Nonostante l’introduzione di significative novità a beneficio delle imprese esposte al rischio di contiguità con il fenomeno mafioso, il Decreto tradisce un limite: quello di non ripensare il sistema delle interdittive nel suo complesso, ma limitarsi ad intervenire su aspetti specifici dello stesso, mantenendo inalterata la relativa disciplina e con essa i conseguenti dubbi di legittimità costituzionale e di compatibilità comunitaria posti dalla medesima.

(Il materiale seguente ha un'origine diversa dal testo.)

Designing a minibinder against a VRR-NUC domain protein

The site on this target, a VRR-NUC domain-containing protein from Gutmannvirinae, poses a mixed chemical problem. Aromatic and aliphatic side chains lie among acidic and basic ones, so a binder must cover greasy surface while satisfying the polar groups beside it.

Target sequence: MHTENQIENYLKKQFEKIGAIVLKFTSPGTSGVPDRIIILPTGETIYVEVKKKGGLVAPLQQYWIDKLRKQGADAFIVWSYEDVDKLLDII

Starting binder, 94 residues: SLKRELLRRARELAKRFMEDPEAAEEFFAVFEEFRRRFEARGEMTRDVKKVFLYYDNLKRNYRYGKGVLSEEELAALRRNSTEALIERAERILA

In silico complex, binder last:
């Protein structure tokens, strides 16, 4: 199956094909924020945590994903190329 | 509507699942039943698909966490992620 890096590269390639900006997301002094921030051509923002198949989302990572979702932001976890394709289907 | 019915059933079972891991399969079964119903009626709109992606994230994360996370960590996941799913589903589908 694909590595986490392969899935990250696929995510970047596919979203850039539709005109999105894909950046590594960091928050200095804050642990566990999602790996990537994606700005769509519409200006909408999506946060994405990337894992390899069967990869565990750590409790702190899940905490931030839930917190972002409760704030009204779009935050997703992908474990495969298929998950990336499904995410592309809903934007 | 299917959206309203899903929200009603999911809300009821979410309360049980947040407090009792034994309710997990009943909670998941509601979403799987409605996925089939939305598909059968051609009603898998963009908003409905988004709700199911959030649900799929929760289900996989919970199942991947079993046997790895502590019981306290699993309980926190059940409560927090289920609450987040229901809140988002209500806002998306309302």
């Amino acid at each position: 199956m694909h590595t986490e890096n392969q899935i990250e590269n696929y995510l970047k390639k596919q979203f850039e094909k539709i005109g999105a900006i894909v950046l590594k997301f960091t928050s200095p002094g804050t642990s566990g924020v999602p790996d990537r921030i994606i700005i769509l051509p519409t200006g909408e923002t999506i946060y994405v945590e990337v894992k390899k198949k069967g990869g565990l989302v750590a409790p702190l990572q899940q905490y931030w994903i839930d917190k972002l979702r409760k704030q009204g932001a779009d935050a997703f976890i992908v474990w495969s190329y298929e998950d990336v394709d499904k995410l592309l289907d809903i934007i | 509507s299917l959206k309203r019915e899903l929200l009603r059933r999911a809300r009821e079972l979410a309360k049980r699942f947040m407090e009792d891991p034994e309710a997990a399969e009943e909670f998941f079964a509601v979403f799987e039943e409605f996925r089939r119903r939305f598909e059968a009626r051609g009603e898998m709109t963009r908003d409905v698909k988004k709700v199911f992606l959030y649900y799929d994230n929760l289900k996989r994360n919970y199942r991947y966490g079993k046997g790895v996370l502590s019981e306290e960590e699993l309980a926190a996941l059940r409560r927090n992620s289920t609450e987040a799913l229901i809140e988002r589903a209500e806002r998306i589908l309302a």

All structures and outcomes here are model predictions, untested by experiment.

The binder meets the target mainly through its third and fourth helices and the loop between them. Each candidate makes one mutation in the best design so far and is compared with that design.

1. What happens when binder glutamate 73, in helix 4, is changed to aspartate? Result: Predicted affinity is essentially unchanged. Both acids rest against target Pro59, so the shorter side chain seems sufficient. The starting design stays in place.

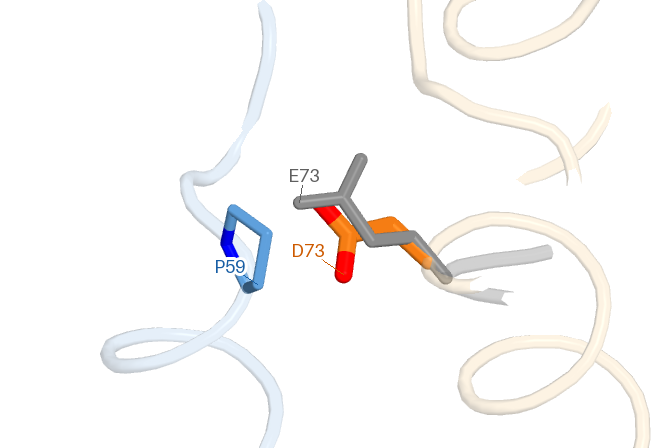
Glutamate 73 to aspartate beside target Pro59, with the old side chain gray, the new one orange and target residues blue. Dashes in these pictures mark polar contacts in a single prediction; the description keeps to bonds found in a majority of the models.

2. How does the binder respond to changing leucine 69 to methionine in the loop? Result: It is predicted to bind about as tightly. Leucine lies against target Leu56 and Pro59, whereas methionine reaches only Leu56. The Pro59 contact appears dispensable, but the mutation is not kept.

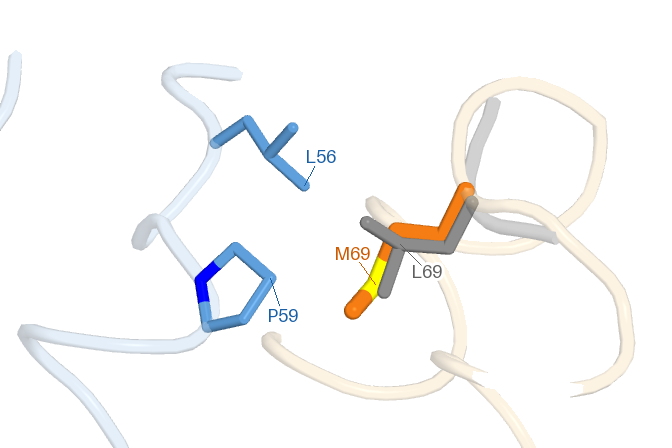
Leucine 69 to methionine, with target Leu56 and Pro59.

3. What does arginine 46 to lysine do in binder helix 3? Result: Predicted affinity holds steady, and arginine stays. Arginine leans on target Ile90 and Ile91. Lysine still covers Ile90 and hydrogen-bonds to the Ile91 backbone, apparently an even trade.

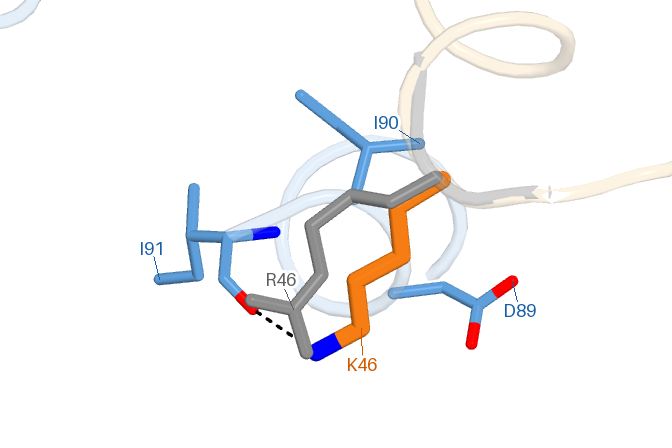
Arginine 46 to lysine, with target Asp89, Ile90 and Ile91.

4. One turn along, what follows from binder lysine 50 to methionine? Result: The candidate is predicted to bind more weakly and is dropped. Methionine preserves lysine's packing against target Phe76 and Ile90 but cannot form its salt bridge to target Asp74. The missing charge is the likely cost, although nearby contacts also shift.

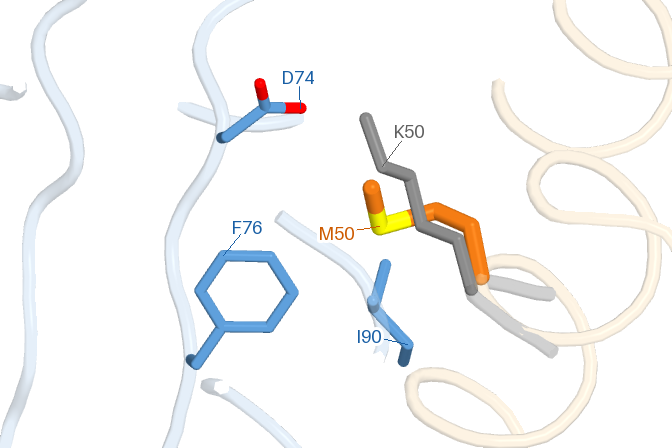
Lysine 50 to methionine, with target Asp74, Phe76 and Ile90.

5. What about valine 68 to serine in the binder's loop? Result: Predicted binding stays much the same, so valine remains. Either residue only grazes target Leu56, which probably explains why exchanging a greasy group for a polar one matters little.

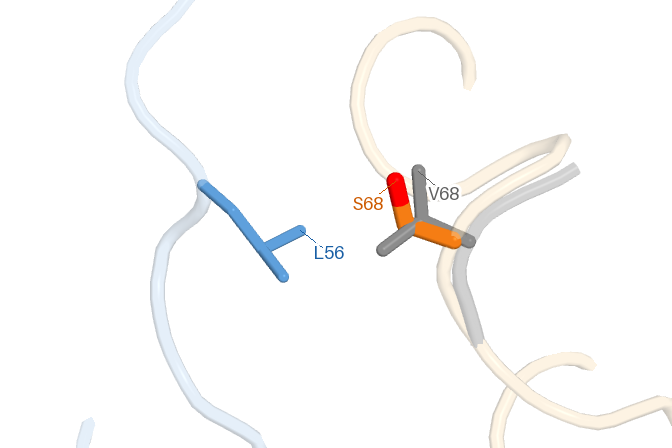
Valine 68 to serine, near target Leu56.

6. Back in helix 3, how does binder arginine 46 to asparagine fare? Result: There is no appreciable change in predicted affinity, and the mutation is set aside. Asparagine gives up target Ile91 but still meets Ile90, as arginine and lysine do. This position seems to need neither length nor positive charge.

Inoltre, va segnalato che l’efficacia delle nuove misure introdotte potrebbe, in sede operativa, essere depotenziata nelle ipotesi in cui, ad esempio, il contraddittorio fra le imprese e l’amministrazione prefettizia non sia effettivo, cioè nel caso in cui quest’ultima ravvisi di frequente la sussistenza di ragioni di celerità che le consentano di omettere l’osservanza delle misure e degli adempimenti procedurali previsti dalla novella. È perciò evidente, alla luce di queste considerazioni, che le innovazioni apportate alle misure introdotte dal “decreto Recovery” saranno subordinate all’effettivo e rigoroso utilizzo che le autorità amministrative ne faranno in sede applicativa.